時効の撤廃
戦前、戦中に焦点を据えていたところ、軽く撫でた程度であったが、ひとまず区切って、次のタネを捜し求めていた。
だけどだんだんやる気が失せていくばかりで、惹くテーマがない。
そういうとき、国民年金の拠出制度発足に伴い、全国規模での反対運動がなされ、政府は強制化まではできなかったという歴史事実を知った。誰からも直接そのようなことを聞いたことがなかったが、事実のようである。なぜそのようなことを誰からも聞けなかったのか?
すっかり国民の頭から消えているのである。これこそまさに「消えた年金」云々のパロディといえる。ブラックユーモアとも。
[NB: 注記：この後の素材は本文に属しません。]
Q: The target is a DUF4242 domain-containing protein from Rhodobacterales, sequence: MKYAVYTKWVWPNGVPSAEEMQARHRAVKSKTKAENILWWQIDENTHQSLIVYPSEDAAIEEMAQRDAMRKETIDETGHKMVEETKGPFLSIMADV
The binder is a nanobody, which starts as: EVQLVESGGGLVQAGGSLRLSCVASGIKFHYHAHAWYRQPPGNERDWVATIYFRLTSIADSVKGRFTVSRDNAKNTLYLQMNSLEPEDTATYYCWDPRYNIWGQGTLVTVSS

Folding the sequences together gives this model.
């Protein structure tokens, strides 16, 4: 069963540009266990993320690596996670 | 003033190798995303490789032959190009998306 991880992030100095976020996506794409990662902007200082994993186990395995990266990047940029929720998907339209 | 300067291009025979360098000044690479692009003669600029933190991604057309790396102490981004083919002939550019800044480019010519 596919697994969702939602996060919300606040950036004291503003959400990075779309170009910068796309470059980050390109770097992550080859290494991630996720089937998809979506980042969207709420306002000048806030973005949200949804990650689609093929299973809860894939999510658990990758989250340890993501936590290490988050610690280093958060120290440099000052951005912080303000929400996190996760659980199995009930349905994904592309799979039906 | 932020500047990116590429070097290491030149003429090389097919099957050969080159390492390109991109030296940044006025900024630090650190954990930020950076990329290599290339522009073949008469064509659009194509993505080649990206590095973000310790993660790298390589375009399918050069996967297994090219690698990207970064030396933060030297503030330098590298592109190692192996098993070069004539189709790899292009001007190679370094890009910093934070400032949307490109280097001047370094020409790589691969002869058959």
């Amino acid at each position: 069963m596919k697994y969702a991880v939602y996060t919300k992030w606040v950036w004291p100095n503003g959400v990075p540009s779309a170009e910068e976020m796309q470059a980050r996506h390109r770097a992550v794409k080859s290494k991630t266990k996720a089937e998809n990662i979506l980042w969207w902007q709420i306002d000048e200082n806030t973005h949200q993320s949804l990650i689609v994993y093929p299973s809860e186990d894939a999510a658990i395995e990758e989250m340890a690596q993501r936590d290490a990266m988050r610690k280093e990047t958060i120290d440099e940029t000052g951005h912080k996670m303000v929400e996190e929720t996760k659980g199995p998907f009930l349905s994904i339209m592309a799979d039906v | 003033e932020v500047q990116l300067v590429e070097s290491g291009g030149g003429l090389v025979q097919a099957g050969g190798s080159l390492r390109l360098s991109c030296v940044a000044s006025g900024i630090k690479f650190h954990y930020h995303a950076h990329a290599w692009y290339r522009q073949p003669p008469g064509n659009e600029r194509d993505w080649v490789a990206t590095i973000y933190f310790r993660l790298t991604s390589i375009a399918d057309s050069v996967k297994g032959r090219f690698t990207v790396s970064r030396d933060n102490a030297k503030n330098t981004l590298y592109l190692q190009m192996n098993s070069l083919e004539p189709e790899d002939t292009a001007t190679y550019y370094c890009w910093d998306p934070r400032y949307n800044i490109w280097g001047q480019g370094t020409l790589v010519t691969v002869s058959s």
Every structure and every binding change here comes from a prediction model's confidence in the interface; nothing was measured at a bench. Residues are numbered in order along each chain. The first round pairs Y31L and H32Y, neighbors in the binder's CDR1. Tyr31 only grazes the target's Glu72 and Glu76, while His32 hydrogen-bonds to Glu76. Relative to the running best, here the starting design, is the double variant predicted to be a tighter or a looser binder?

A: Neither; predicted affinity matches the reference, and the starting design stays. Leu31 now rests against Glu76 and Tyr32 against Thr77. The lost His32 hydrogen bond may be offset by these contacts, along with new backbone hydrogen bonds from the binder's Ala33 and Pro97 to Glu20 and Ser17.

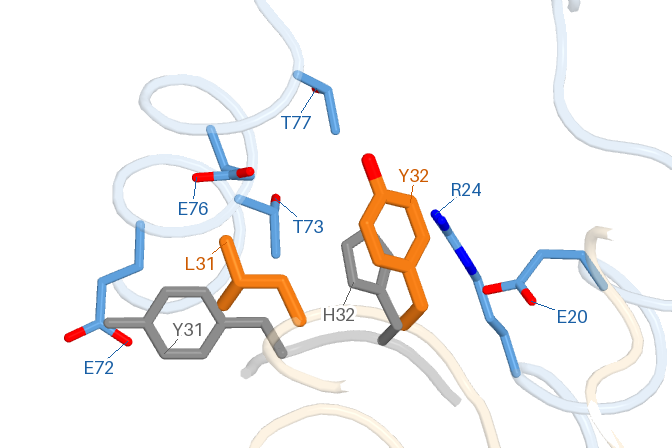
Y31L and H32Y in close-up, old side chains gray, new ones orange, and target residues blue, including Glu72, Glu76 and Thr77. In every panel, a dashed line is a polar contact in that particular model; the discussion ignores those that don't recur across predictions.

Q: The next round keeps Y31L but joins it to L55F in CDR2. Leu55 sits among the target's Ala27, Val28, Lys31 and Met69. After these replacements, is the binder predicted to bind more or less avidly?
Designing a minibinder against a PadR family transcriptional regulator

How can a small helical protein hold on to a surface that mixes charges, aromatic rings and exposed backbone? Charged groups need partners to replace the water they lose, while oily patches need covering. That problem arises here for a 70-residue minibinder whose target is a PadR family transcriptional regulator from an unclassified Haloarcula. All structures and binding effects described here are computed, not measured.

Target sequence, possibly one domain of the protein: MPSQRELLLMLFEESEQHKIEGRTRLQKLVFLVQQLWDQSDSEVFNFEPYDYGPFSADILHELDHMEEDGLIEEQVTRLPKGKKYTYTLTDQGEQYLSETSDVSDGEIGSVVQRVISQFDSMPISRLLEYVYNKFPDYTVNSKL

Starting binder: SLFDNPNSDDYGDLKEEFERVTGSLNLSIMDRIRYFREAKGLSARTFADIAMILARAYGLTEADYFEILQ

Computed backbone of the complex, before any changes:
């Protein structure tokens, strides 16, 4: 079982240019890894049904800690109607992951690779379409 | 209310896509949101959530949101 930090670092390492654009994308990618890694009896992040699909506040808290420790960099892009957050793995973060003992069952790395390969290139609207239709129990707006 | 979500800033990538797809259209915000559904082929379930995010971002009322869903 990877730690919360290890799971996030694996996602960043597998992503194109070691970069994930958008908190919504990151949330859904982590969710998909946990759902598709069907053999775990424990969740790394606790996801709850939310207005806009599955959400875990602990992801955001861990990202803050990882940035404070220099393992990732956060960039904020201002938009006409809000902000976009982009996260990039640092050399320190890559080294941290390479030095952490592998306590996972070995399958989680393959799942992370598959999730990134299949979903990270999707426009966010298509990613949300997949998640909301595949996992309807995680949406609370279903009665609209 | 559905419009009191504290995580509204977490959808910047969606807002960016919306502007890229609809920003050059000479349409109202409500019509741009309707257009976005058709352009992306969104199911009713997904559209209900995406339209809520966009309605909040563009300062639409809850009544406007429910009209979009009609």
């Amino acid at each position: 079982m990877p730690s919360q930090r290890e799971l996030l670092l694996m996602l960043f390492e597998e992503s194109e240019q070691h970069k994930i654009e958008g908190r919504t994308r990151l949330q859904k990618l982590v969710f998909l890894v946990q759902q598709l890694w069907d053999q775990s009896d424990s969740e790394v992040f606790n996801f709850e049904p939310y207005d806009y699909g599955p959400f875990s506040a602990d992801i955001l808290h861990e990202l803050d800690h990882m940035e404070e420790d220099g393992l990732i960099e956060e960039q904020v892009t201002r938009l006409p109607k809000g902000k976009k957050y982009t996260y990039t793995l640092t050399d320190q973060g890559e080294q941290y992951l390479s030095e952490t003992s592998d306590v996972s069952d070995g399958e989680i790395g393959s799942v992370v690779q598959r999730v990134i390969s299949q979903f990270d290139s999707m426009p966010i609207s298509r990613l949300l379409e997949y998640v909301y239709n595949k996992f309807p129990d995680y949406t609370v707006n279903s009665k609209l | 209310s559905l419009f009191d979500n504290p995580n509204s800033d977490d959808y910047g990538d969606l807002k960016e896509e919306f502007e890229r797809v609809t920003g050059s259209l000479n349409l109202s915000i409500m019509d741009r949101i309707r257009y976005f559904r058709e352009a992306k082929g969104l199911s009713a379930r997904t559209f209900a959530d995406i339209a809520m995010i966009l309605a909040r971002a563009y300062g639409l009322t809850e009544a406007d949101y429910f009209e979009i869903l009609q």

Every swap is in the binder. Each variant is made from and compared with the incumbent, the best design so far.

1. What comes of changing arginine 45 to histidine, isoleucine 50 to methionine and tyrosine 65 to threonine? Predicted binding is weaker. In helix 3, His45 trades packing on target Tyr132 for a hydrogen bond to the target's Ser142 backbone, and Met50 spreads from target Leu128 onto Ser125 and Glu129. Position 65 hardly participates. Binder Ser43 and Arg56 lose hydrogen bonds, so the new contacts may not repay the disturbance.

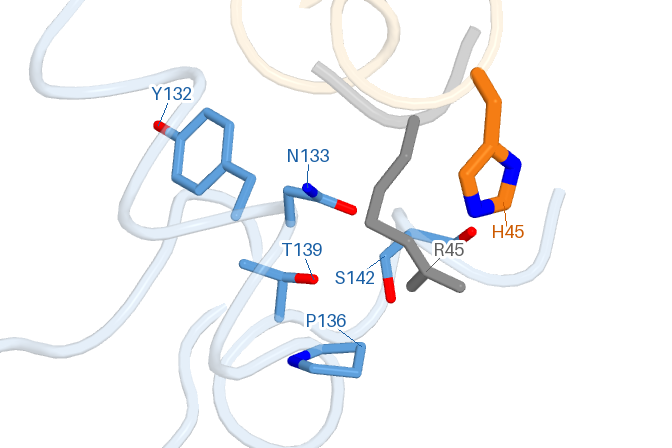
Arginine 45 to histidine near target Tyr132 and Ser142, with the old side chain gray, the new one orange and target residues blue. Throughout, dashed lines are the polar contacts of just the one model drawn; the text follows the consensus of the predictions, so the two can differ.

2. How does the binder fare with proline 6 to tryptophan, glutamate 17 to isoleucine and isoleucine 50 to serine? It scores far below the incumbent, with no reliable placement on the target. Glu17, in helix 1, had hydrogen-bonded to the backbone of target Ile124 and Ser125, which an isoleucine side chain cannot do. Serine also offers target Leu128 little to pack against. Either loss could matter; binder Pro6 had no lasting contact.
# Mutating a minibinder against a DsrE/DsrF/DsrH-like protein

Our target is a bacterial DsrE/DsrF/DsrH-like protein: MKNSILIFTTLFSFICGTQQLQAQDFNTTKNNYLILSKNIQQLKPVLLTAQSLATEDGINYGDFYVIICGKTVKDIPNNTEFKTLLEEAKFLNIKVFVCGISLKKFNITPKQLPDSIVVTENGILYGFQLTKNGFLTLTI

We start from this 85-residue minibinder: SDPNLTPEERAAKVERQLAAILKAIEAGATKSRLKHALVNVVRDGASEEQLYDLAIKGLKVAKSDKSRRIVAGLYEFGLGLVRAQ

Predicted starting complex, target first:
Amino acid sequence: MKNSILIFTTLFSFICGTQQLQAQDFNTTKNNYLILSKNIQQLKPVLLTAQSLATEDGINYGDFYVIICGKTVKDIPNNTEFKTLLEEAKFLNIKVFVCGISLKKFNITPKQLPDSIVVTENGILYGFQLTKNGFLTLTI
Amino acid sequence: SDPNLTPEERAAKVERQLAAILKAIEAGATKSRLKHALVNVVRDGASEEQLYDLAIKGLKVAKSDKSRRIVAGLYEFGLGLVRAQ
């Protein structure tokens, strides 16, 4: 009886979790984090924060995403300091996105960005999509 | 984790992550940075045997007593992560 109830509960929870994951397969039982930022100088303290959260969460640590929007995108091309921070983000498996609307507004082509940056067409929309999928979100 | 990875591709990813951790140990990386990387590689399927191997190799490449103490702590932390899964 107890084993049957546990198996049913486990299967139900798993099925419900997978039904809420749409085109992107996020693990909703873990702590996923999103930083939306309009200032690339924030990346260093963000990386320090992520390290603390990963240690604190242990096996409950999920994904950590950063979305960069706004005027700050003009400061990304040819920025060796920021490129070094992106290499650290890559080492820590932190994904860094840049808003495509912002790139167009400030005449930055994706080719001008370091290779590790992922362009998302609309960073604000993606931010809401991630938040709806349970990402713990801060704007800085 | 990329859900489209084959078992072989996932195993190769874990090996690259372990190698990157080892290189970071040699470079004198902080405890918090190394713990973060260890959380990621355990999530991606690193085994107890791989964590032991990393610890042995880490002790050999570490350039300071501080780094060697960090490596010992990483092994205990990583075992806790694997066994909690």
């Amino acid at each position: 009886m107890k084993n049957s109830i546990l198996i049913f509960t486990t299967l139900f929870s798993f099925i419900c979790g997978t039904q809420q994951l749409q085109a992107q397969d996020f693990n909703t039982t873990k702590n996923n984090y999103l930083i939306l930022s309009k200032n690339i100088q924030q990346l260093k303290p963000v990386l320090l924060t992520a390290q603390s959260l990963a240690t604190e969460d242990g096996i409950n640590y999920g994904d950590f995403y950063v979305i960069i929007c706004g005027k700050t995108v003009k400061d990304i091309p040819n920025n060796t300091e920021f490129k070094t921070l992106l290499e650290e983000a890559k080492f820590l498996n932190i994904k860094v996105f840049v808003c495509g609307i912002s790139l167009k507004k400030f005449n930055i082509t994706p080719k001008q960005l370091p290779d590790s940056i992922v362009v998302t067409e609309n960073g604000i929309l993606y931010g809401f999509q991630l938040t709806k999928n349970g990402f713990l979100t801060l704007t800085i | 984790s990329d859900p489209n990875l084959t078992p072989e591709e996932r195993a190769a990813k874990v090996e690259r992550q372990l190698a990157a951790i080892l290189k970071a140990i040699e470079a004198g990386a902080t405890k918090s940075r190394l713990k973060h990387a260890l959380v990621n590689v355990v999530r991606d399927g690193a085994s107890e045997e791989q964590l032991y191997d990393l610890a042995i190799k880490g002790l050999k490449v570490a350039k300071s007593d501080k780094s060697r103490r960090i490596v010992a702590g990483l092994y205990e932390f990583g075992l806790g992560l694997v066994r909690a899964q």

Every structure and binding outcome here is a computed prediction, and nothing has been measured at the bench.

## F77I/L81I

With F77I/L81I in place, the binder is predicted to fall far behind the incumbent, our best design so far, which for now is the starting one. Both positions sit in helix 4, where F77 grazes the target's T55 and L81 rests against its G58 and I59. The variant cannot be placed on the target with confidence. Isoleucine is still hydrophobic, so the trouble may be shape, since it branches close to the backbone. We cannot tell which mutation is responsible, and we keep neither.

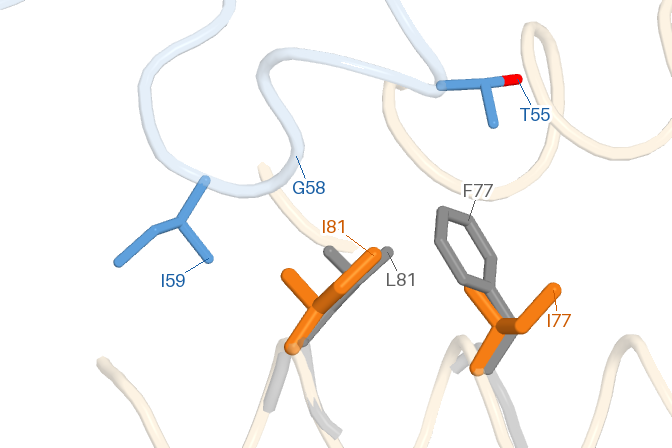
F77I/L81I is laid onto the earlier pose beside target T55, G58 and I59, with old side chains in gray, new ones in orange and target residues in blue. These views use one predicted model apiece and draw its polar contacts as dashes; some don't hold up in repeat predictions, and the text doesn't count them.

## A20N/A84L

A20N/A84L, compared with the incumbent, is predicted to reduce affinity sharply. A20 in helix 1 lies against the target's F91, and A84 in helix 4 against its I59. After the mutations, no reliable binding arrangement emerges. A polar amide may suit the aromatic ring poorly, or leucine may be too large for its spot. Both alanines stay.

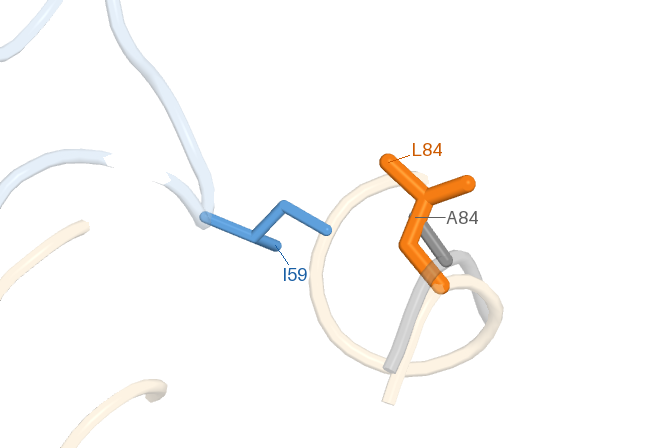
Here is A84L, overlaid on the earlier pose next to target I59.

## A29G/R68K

現在の日本人は原理原則がない。もともとなかった民族といえるが、戦中の突貫作業と戦後の生産性向上運動などから、それなりのものが拵えられたが、その後自信喪失とともに、何も手に付かないというべき思考状態に陥っている。
少なくとも、こういうとき、頼れるのはリアリズムでしかない。生の情報というべきものである。それで、これまでまず触れることのなかった戦後を調べることにした。
まず1冊大河内一男『戦後日本の労働運動』(岩波新書)を購入。久しぶりにやる気が出てきた。この著者は戦中戦中ものからお世話になっているから、姿勢がわかっている。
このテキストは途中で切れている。